Colorado Fetal Care Center, Colorado Institute for Maternal and Fetal Health, Division of Pediatric General, Thoracic and Fetal Surgery, University of Colorado School of Medicine, Children's Hospital Colorado, Aurora, CO, USA.
Semin Fetal Neonatal Med. 2016 Aug;21(4):230-9. doi: 10.1016/j.siny.2016.03.002. Epub 2016 Apr 12.

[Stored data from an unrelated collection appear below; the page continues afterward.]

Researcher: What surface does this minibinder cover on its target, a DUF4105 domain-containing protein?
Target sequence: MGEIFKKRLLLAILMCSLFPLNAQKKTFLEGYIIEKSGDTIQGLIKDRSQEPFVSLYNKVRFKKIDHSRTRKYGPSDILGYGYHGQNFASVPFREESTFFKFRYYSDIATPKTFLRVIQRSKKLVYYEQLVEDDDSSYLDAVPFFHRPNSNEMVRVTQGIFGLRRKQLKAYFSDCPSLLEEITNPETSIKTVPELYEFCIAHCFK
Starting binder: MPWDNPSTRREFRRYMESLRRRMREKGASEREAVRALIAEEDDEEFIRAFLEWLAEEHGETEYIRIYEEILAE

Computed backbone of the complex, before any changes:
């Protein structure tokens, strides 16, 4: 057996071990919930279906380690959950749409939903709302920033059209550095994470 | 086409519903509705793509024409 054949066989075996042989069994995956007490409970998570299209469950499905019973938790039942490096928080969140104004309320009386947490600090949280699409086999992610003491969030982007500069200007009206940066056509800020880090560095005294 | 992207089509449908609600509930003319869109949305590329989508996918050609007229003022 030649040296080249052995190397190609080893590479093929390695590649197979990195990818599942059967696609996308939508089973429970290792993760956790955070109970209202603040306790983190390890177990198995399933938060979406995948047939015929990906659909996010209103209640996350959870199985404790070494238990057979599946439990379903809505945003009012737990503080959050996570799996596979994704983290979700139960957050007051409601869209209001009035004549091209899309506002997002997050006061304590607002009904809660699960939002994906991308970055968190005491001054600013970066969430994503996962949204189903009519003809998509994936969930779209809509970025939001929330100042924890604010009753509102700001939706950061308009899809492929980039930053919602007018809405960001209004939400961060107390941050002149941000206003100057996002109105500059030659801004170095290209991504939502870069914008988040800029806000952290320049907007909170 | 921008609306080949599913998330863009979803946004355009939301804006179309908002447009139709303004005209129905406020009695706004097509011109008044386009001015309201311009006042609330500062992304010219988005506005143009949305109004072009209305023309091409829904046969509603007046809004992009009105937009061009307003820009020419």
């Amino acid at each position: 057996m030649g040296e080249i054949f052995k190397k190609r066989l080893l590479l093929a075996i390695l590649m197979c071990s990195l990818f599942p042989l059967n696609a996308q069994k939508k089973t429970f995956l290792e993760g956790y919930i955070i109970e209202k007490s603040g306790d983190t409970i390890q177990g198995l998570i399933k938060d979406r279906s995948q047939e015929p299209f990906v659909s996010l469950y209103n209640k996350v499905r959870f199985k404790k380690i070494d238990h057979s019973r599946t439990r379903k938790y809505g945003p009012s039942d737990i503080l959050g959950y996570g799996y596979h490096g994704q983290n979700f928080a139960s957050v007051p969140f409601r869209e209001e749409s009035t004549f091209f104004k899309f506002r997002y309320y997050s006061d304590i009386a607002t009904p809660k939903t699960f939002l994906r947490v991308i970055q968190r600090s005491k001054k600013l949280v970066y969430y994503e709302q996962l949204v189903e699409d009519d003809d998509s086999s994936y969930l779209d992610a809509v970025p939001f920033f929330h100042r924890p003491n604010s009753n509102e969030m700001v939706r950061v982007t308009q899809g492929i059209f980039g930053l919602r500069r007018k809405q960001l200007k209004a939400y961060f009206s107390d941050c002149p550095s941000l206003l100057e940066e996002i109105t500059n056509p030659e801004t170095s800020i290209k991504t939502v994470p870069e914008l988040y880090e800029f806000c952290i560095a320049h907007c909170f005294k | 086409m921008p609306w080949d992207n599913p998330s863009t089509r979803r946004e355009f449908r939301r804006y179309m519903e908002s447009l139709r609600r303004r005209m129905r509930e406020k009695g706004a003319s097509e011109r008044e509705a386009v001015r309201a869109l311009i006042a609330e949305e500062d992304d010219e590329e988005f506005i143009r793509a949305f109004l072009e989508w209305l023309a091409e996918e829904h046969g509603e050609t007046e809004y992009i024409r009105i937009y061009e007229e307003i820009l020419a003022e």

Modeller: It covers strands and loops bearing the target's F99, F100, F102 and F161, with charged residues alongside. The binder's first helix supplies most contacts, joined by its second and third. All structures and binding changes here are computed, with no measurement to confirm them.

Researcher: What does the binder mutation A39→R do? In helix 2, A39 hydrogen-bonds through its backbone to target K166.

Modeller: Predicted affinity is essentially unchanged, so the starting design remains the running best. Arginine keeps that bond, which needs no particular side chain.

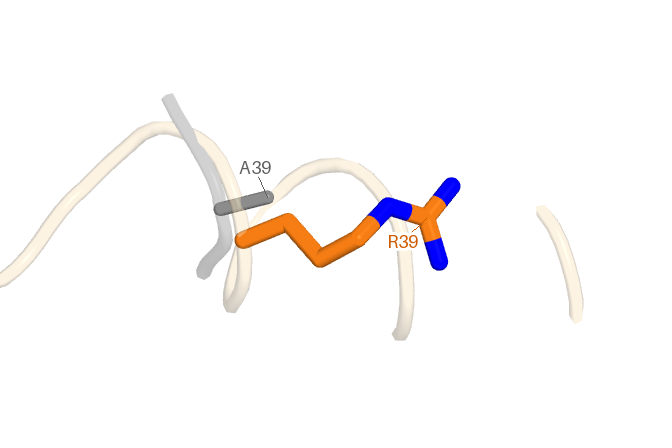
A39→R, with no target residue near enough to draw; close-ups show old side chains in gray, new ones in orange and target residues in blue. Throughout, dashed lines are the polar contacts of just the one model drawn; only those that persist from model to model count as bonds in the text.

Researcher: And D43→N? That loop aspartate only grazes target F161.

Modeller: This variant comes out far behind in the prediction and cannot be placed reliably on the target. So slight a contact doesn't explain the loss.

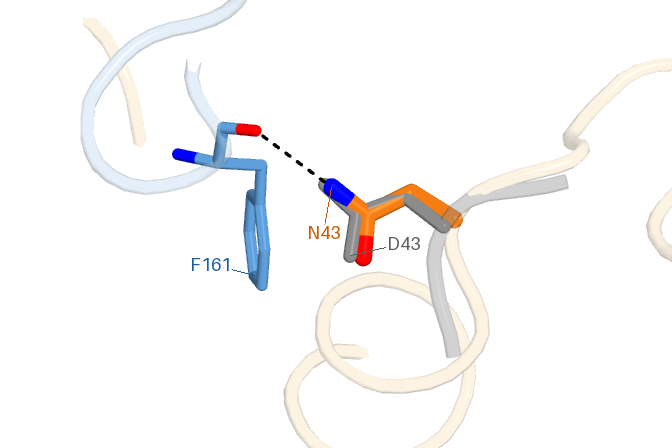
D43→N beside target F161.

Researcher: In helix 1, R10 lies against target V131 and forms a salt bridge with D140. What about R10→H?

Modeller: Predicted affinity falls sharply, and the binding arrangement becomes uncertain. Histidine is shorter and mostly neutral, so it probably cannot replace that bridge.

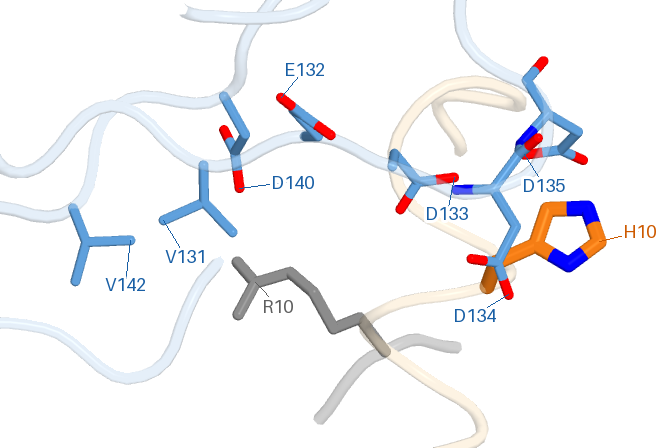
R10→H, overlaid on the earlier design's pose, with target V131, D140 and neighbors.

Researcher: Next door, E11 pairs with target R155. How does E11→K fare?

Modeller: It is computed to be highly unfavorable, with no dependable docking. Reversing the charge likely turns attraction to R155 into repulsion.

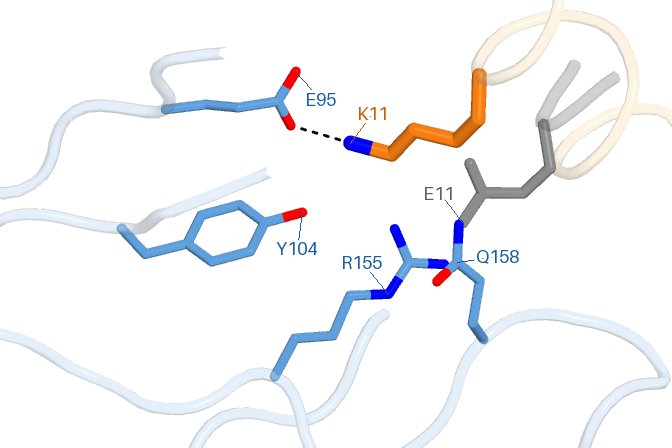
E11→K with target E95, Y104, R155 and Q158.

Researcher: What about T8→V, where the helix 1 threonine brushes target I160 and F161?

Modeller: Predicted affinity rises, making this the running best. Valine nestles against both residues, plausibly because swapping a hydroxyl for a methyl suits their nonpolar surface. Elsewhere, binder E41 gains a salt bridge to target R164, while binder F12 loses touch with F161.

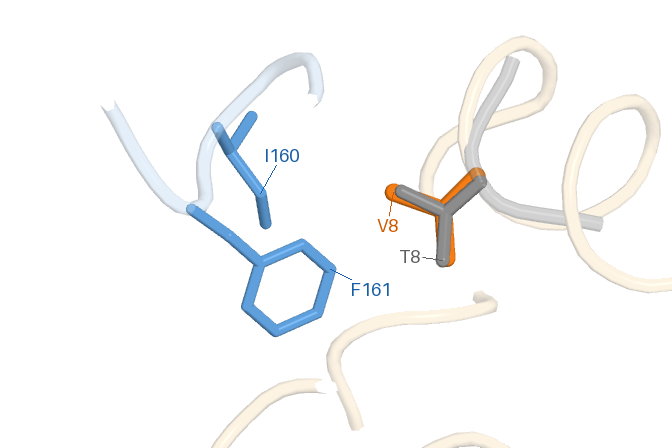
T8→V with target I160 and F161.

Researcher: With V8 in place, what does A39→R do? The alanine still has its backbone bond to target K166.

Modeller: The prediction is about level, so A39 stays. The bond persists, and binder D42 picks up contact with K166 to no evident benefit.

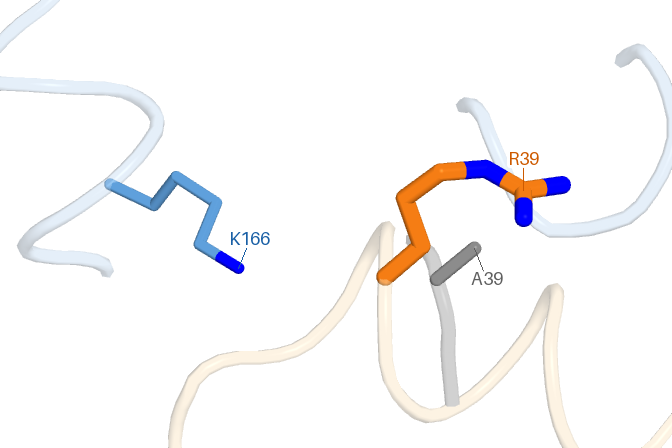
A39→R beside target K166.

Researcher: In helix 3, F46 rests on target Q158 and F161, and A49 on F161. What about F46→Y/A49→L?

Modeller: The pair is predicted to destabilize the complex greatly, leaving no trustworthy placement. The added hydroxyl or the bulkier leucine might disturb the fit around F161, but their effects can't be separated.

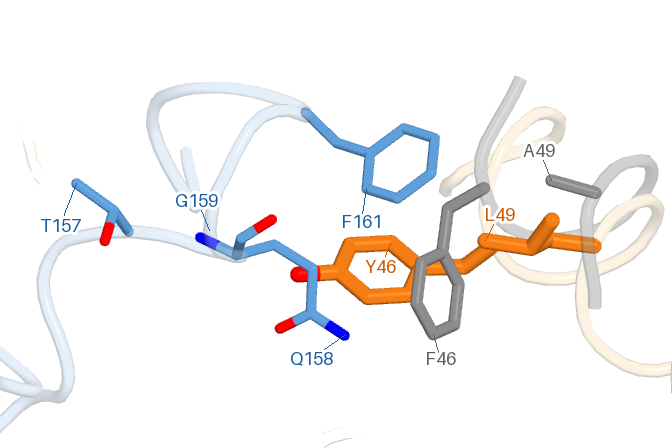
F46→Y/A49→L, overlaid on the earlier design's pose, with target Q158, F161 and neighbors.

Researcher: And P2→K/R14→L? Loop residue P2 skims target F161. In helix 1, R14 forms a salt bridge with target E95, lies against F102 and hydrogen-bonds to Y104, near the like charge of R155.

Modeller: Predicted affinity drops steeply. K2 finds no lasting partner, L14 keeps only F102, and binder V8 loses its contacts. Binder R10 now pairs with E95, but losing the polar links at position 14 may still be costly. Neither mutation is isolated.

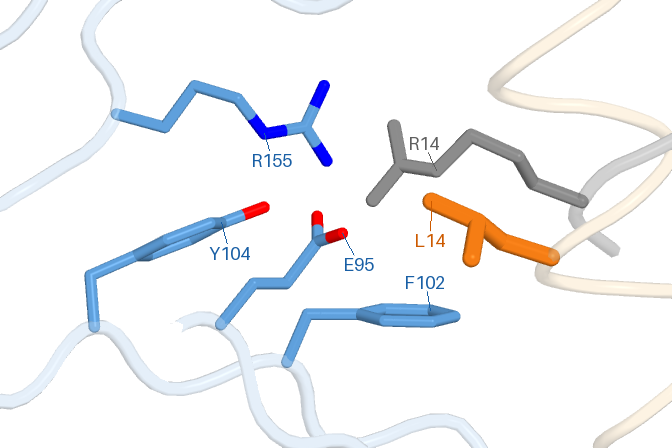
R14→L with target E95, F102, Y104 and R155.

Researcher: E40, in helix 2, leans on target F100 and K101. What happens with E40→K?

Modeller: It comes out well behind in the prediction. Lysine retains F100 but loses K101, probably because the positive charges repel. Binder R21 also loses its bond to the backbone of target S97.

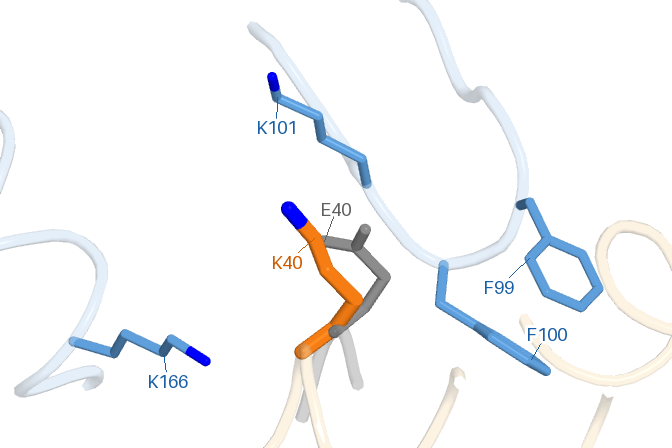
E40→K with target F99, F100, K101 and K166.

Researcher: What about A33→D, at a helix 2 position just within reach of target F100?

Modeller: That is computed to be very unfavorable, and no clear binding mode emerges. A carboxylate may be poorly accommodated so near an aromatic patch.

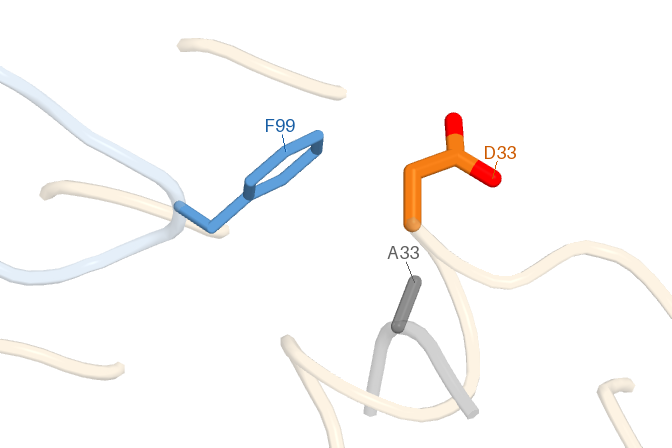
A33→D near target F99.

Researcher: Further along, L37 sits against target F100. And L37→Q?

The fetus with a potentially obstructed airway can be identified on routine antenatal imaging. These cases should be referred to fetal care centers, which have the necessary expertise to fully evaluate and manage these fetuses and neonates appropriately. Complete airway obstruction may result in fetal hydrops and intrauterine demise. If a newborn infant has a compromised airway at delivery, the inability to secure its airway quickly may result in a hypoxic cerebral insult or death. In the most severely affected cases, prenatal, perinatal, or postnatal surgical intervention may be necessary. The timing of such an intervention will depend on the exact cause of the airway obstruction, other associated findings and the anticipated difficulty in establishing an airway at delivery. Fetal ultrasound and magnetic resonance imaging can differentiate between intrinsic and extrinsic airway obstruction, which allows for the optimal planning and management of the delivery and neonatal resuscitation.
在常规产前影像学检查中可识别出气道可能受阻的胎儿。这些病例应转诊至胎儿护理中心,该中心具备充分评估和妥善处理这些胎儿及新生儿的必要专业知识。完全气道阻塞可能导致胎儿水肿和宫内死亡。如果新生儿在分娩时气道受损,无法迅速确保其气道通畅可能导致缺氧性脑损伤或死亡。在受影响最严重的病例中,可能需要进行产前、围产期或产后手术干预。这种干预的时机将取决于气道阻塞的确切原因、其他相关发现以及分娩时建立气道预计的难度。胎儿超声和磁共振成像可区分气道的内在和外在阻塞,这有助于对分娩和新生儿复苏进行最佳规划和管理。